Le regole che disciplinano le aziende sono naturalmente uno degli elementi
presi in considerazione da chi assegna i rating etici perché, come spiega
Paolo Sardi, direttore di E-Capital Partners, «la governance rappresenta l'
elemento fondamentale di approccio socialmente responsabile al mercato». La
società, presieduta da Claudio Demattè, ha creato due indici di titoli
«etici»: Ethical Index Euro e Ethical Index Global. Del primo, composto da
150 aziende europee, si trovano tra le prime quindici società (quelle che
pesano di più sull'indice), due italiane: Eni e Tim. Ma più sotto si trovano
anche altri titoli italiani, come appunto Unicredito.

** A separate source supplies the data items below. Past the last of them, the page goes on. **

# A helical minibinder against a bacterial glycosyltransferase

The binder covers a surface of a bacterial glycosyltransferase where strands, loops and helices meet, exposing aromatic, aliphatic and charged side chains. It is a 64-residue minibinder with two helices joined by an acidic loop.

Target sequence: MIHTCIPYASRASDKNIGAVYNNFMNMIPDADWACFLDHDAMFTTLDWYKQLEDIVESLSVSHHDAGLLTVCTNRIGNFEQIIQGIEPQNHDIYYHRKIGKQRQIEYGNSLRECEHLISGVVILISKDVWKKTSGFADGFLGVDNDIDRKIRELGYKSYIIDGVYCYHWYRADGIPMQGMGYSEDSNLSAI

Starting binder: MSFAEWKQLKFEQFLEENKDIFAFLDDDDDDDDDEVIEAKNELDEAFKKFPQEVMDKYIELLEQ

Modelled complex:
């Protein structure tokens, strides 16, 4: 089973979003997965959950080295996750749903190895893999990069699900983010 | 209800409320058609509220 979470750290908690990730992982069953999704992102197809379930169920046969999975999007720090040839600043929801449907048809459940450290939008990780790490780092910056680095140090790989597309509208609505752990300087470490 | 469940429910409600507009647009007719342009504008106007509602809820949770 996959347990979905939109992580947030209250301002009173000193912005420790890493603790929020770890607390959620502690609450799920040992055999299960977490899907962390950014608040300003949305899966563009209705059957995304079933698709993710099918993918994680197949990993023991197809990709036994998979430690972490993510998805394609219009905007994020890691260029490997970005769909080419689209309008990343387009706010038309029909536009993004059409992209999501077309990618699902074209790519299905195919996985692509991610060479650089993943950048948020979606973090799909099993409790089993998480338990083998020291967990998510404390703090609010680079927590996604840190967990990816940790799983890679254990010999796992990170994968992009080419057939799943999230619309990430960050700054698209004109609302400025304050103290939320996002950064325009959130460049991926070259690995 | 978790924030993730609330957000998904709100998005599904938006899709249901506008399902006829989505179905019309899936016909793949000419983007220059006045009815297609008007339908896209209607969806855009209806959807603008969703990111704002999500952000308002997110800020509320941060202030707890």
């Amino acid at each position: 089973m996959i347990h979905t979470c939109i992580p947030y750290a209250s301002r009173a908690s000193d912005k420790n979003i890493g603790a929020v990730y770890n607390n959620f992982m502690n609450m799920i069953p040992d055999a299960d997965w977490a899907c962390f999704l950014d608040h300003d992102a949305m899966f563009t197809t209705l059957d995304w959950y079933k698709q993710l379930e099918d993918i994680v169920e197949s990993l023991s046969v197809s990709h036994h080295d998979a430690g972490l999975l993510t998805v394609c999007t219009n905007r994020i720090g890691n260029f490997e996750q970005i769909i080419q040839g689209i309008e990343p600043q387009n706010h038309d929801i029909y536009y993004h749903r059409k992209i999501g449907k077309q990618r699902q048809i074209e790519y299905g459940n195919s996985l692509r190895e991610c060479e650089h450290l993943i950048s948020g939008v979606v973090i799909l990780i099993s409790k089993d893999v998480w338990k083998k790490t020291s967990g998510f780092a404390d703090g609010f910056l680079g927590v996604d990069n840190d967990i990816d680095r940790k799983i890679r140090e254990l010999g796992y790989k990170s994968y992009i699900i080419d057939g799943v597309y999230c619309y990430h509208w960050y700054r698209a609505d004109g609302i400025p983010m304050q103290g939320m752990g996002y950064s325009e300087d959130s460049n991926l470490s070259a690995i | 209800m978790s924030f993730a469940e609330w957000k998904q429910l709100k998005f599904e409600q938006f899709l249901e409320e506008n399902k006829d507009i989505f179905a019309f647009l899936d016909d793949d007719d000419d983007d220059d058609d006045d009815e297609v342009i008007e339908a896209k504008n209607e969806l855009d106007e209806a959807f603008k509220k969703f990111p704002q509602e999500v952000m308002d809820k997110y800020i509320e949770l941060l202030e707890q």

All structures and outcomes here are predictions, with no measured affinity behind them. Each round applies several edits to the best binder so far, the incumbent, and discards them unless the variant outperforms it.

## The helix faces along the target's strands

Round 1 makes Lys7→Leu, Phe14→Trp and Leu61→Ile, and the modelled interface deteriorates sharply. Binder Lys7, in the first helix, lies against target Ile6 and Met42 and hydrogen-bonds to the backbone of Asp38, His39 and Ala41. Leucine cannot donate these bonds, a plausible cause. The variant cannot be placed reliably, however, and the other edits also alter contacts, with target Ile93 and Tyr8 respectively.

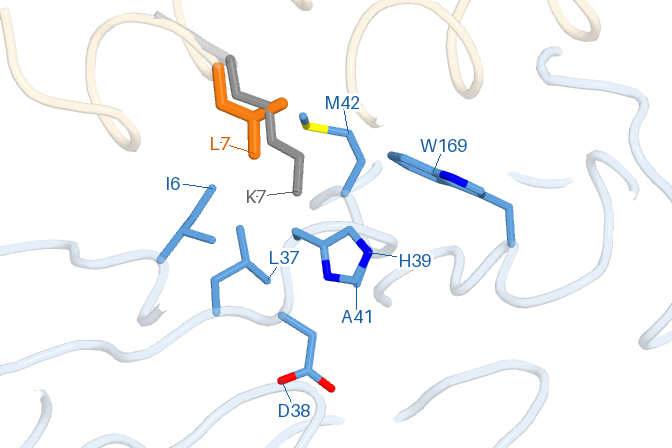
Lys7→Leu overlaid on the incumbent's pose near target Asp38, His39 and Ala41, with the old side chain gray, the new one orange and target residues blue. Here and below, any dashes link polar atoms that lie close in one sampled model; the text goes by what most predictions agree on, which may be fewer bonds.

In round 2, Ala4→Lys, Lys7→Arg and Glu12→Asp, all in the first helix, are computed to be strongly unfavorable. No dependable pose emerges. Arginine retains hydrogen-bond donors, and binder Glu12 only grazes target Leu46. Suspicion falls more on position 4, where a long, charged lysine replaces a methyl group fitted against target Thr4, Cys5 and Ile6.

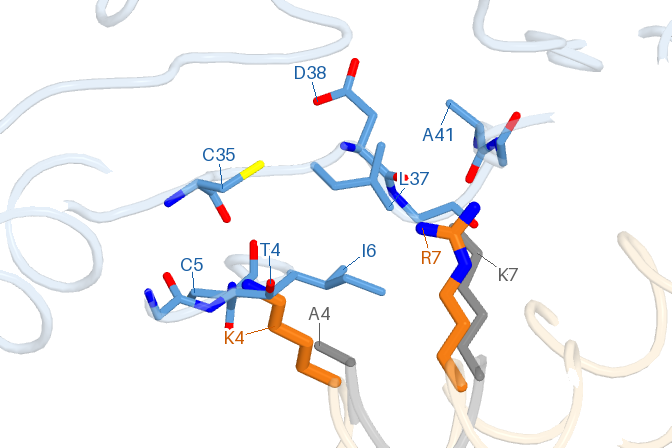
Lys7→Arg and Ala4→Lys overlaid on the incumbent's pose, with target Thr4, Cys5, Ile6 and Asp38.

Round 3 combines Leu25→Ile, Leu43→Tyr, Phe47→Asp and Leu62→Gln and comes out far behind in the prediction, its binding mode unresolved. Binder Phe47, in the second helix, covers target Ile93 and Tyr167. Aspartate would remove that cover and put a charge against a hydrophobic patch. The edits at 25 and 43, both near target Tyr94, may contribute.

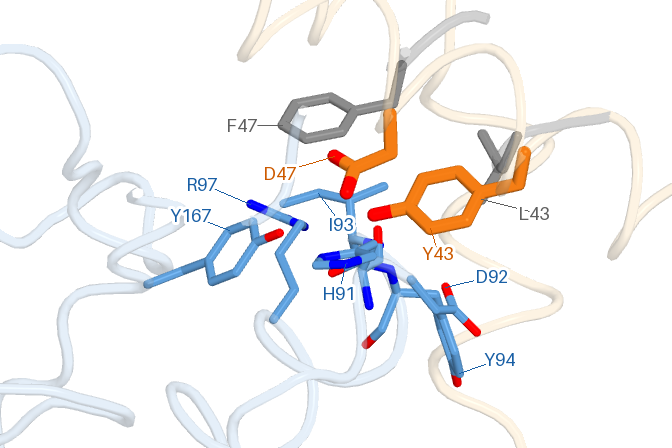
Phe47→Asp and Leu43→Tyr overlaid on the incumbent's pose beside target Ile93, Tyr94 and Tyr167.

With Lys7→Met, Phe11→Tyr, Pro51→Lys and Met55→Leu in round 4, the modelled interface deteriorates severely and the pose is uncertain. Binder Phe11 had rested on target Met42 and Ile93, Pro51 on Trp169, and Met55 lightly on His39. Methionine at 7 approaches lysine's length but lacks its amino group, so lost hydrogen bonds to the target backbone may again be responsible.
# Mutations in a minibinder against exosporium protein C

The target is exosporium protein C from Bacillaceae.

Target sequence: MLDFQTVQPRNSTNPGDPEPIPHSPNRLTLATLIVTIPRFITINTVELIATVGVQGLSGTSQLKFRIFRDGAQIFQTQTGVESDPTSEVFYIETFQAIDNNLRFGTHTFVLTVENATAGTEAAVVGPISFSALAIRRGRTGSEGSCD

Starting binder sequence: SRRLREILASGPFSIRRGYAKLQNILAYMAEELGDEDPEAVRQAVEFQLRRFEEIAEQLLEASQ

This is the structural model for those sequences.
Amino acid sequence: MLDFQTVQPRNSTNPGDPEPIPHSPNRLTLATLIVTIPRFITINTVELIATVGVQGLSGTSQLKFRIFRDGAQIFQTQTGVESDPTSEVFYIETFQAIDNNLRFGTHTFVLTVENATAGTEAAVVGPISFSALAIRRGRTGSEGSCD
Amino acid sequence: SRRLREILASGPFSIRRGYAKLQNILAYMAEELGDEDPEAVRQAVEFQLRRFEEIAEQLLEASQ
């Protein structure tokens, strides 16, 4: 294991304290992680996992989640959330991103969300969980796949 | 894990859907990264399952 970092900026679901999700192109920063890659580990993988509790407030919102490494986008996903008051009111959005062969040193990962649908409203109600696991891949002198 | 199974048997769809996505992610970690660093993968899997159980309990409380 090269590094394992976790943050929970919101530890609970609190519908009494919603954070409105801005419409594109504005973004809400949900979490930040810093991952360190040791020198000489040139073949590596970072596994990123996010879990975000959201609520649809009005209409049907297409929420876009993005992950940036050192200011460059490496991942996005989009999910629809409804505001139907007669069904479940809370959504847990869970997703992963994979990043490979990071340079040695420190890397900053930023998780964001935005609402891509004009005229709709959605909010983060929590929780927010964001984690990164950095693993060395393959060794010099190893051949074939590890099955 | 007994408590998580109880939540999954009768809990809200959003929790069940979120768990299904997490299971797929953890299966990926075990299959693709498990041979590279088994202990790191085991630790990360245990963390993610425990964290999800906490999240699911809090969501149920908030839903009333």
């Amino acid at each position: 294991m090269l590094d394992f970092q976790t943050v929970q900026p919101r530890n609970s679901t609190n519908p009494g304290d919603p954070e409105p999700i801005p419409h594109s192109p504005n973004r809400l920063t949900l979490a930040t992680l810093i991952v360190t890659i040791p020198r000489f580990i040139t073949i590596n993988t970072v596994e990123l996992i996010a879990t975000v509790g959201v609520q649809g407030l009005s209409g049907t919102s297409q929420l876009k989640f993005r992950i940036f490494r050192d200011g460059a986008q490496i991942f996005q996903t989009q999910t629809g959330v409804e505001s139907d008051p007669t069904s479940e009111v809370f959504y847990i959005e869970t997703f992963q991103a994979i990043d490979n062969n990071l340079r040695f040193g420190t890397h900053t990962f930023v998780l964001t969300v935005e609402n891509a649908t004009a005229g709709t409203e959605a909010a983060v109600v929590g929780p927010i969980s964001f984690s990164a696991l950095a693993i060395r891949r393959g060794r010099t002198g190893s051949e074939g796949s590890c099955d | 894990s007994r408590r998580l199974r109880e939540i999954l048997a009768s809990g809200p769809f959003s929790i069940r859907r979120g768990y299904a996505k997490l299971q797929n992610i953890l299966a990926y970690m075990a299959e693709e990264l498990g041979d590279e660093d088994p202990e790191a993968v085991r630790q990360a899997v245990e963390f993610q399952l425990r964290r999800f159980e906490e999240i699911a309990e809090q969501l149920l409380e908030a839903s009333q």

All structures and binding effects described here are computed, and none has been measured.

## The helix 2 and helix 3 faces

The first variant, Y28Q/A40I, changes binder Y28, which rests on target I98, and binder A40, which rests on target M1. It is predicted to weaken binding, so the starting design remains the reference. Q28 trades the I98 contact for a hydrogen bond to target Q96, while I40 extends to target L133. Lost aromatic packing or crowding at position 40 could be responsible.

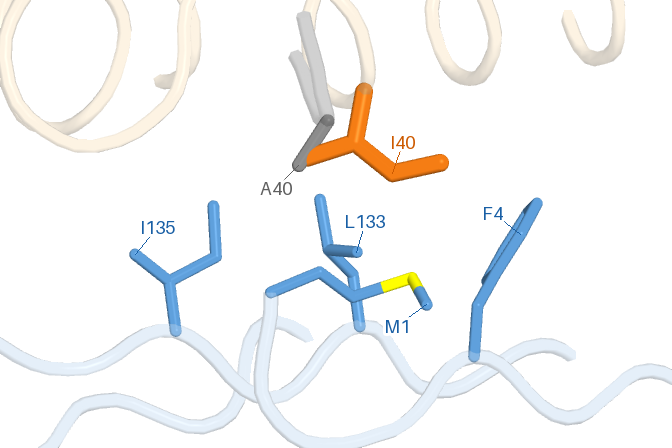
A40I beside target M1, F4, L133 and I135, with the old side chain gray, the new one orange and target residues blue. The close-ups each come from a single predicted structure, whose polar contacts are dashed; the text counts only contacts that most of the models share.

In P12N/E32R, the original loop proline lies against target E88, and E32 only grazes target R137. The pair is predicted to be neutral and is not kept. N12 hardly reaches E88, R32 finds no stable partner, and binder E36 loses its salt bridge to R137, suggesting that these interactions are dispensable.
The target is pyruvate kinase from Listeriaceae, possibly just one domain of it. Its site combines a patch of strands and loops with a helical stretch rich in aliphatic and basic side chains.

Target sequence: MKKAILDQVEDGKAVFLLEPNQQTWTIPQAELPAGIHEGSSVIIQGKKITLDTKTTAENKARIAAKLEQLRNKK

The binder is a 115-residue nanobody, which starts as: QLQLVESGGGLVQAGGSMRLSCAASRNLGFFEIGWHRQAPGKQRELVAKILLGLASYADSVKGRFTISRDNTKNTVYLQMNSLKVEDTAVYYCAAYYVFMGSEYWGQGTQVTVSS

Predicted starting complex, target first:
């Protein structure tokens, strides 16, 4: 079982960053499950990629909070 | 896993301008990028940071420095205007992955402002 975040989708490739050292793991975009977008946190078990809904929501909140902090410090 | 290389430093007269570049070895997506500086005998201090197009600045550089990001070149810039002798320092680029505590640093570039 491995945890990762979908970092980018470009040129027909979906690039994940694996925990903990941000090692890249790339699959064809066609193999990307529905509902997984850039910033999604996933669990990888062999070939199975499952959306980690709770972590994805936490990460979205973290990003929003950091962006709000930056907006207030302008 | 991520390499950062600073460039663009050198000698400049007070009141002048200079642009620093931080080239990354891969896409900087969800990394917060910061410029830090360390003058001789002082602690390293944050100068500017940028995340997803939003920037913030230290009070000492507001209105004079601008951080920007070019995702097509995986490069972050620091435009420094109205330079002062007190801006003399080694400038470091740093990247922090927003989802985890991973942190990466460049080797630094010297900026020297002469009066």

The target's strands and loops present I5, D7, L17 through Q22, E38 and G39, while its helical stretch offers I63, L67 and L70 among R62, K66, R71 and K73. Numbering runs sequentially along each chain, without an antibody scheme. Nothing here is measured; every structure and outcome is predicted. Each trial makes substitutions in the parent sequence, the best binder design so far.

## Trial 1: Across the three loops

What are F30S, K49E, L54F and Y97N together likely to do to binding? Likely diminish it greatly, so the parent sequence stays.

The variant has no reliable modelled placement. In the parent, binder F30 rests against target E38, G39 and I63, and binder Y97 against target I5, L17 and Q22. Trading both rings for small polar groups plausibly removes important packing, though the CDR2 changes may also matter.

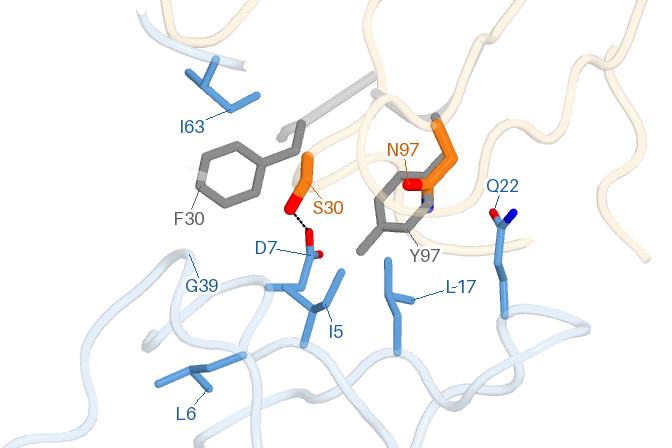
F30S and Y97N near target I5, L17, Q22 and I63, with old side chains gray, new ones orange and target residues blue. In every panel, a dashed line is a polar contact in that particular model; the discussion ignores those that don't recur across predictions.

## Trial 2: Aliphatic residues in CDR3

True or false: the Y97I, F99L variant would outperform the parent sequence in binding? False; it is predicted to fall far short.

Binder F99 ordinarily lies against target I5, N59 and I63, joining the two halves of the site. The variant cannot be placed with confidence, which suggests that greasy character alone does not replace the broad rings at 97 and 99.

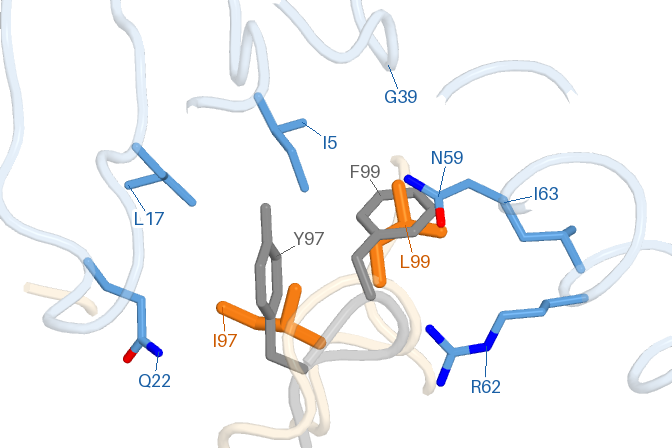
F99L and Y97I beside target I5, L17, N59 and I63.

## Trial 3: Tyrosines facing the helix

Può forse apparire singolare che ci sia un nome come quelle dell'Eni, che
opera in un settore problematico come quello del petrolio. Ma la società
guidata da Vittorio Mincato ricorre sempre nei giudizi positivi. Dice per
esempio Jacopo Gavazzeni Schettini, partner di Fleet & Temple, società che
si occupa di governance etica, che «Eni è molto trasparente e ha un grado di
indipendenza degli amministratori ben più elevato di società a capitale
familiare. Ci sono aziende che operano in settori meno problematici ma che
hanno controlli interni minori e che magari hanno il maggior azionista che
siede nel consiglio di amministrazione, lo stesso azionista che poi in
assemblea nomina i sindaci». Secondo Gavazzeni Schettini per capire quanto
un'azienda sia etica bisogna rifarsi alle regole in materia espresse da
organizzazioni internazionali come l'Ocse che, in un documento del '99, ha
indicato le sue linee guida. E, dunque: trasparenza, diritti degli azionisti
(soprattutto di minoranza), doveri e diritti degli amministratori (loro
indipendenza compresa), doveri e diritti dell'azienda verso gli stakeholder
(dipendenti, fornitori, clienti, territorio).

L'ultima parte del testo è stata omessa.